立場が上でも下でも、そんな事は関係ない。
そもそも、立場なんてどうでもいい。
ある作家が、
「いろんな人から「個展をやったらっ?」って今までも言われてたんですよ。でも、場所を借りたりしてやるのならいつでも誰でもできるから、それはちょっと・・・って思っていたんですよ。ギャラリーの企画でやりたくて。だから、今回のこの個展は、なによりそれがものすごく嬉しいんです。それも初個展ですから、僕にとって。」
人間には誰にでも感情があるでしょ?
私にも、もちろんある。
この作家はこうも言った。
「グランプリをとってから、個展までの期間が短く設定されてるじゃないですか。これって、プロ意識があるのなら、いつでも個展の準備が出来てて当然だってことですよね。僕はそう読み取らせてもらいましたけど。」
何年も何年も公募展をやってきて、初めた頃は「学生に毛が生えた程度だから、何も知らなくて当然なんだろうな。作家としてはもちろんひよっこだし、まだ社会に出てるわけじゃないし、他の仕事して、もまれた事があるわけでもないからしょうがないんだろうな。」と思って、これからいろいろ覚えていくんだろうなあ。と。
回を重ねる度に、参加者が増えるたびに、その考えは変わっていった。
いや、これは個体差だ。ただの個体差なんだ。
学生だから、若いからと大目に見てきた事や目をつぶってきたことが、学生でも、若くてもきちんと出来る人が沢山いる。
そんな人達は、多分どんな職業についても、もちろん作家でもやっていける人達だと思う。自分に厳しく、ともすれば楽な道に流れていきそうなときでも自分を律して努力出来る。
この間お会いした韓国の作家の人が
「今、英語の勉強をしています。毎日、前の日がどんなに遅くなっても、朝、1-2時間。少ししか時間が取れませんが、少しでも積み重ねていけばいいと思います。コップに水を貯める時、一滴、一滴だと遅いように思いますが、その一滴がいつかあふれる位になるでしょう。そのための一滴なので、少なくても大切です。」
言う事は簡単かもしれないけれど、それを実践して生きている人に言われると頭が下がる。そうしてその作家は、日本語の勉強も8年前に初めて、もちろん今は私達と日本語で会話が出来る。

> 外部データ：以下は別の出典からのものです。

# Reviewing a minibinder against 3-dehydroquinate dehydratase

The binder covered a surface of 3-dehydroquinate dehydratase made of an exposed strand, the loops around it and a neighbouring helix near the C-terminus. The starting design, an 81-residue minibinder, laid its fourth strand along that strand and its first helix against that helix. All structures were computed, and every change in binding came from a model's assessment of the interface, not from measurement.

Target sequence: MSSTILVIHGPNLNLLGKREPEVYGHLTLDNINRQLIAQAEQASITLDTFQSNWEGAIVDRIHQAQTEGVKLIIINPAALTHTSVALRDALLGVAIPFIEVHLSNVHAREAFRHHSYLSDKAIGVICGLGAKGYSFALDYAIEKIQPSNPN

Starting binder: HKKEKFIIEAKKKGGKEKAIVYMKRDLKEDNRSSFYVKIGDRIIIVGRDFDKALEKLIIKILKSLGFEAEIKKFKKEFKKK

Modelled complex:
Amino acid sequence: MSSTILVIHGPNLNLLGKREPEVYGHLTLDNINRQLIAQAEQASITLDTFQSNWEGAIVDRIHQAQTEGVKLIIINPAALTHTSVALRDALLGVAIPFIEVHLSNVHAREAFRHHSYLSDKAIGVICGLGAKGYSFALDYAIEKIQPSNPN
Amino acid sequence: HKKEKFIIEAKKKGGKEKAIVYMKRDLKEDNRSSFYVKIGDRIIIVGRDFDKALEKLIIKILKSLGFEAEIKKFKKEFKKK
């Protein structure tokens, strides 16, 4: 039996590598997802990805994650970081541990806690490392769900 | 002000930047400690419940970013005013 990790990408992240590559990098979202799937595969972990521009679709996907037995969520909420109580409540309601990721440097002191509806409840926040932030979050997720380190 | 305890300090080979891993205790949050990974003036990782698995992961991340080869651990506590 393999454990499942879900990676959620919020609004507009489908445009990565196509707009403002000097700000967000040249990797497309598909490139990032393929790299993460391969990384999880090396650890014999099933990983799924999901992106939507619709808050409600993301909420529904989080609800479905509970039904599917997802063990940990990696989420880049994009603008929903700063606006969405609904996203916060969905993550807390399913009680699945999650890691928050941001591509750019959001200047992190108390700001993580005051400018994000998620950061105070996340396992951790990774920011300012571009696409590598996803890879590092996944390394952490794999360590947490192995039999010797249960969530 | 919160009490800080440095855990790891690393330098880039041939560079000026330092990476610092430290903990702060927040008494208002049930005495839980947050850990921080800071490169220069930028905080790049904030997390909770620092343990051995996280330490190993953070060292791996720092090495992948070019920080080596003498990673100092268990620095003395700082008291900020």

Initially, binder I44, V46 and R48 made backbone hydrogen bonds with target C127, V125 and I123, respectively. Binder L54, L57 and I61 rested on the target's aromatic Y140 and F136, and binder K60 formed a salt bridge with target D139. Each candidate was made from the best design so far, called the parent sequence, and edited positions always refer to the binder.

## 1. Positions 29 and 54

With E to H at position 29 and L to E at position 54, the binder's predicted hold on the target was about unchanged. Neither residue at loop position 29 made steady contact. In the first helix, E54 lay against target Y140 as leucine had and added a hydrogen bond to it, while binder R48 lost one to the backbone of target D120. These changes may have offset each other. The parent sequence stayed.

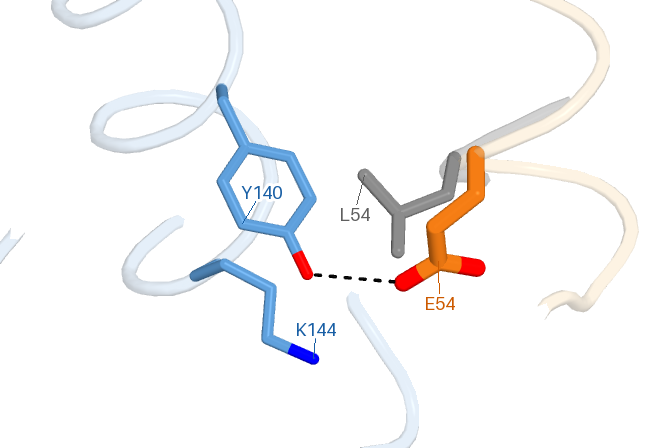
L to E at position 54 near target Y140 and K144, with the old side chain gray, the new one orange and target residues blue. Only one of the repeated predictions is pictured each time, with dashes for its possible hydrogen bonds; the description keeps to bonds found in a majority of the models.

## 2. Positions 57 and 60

努力を惜しまない。もちろん出来る範囲でいい。初心を忘れない。自分の今を客観的に見ることができる。今の自分に足りないものがわかる。
誰にでも感情がある。
だから、そんな作家達と一緒に歩いて行きたくなる。
私も、ちっぽけな一滴一滴を注ぎながらここまできた。
みんなに助けられながら、応援してもらいながら、時には申し訳ないほど迷惑もかけながら。
いつごろから、どんなきっかけで人は自分を見失うんだろう。
努力しても努力してもし過ぎることはないし、だからといって全てを手に入れられる保証もない。近道もないだろうし、そう見えて森に迷い込む可能性だってある。
自分で始めたんだったら、最後までやるか、後悔しない自信があるんだったら、あきらめればいい。「辞めればいい」ではなくて「あきらめればいい。」だ。
誰に強制される事でもないし、ましてや、だれも強制しない。
「私にこのような機会を与えてくれたすべての方々に感謝します。」と言って、韓国に滞在してる作家。
この一言が社交辞令でないことが相手に伝わる人間が、みんなから可愛がられるのは当然だと見ていて思う。
この作家も一滴一滴、確実に毎日グラスに注いでいる。
日常を生きながら、ジタバタしながら。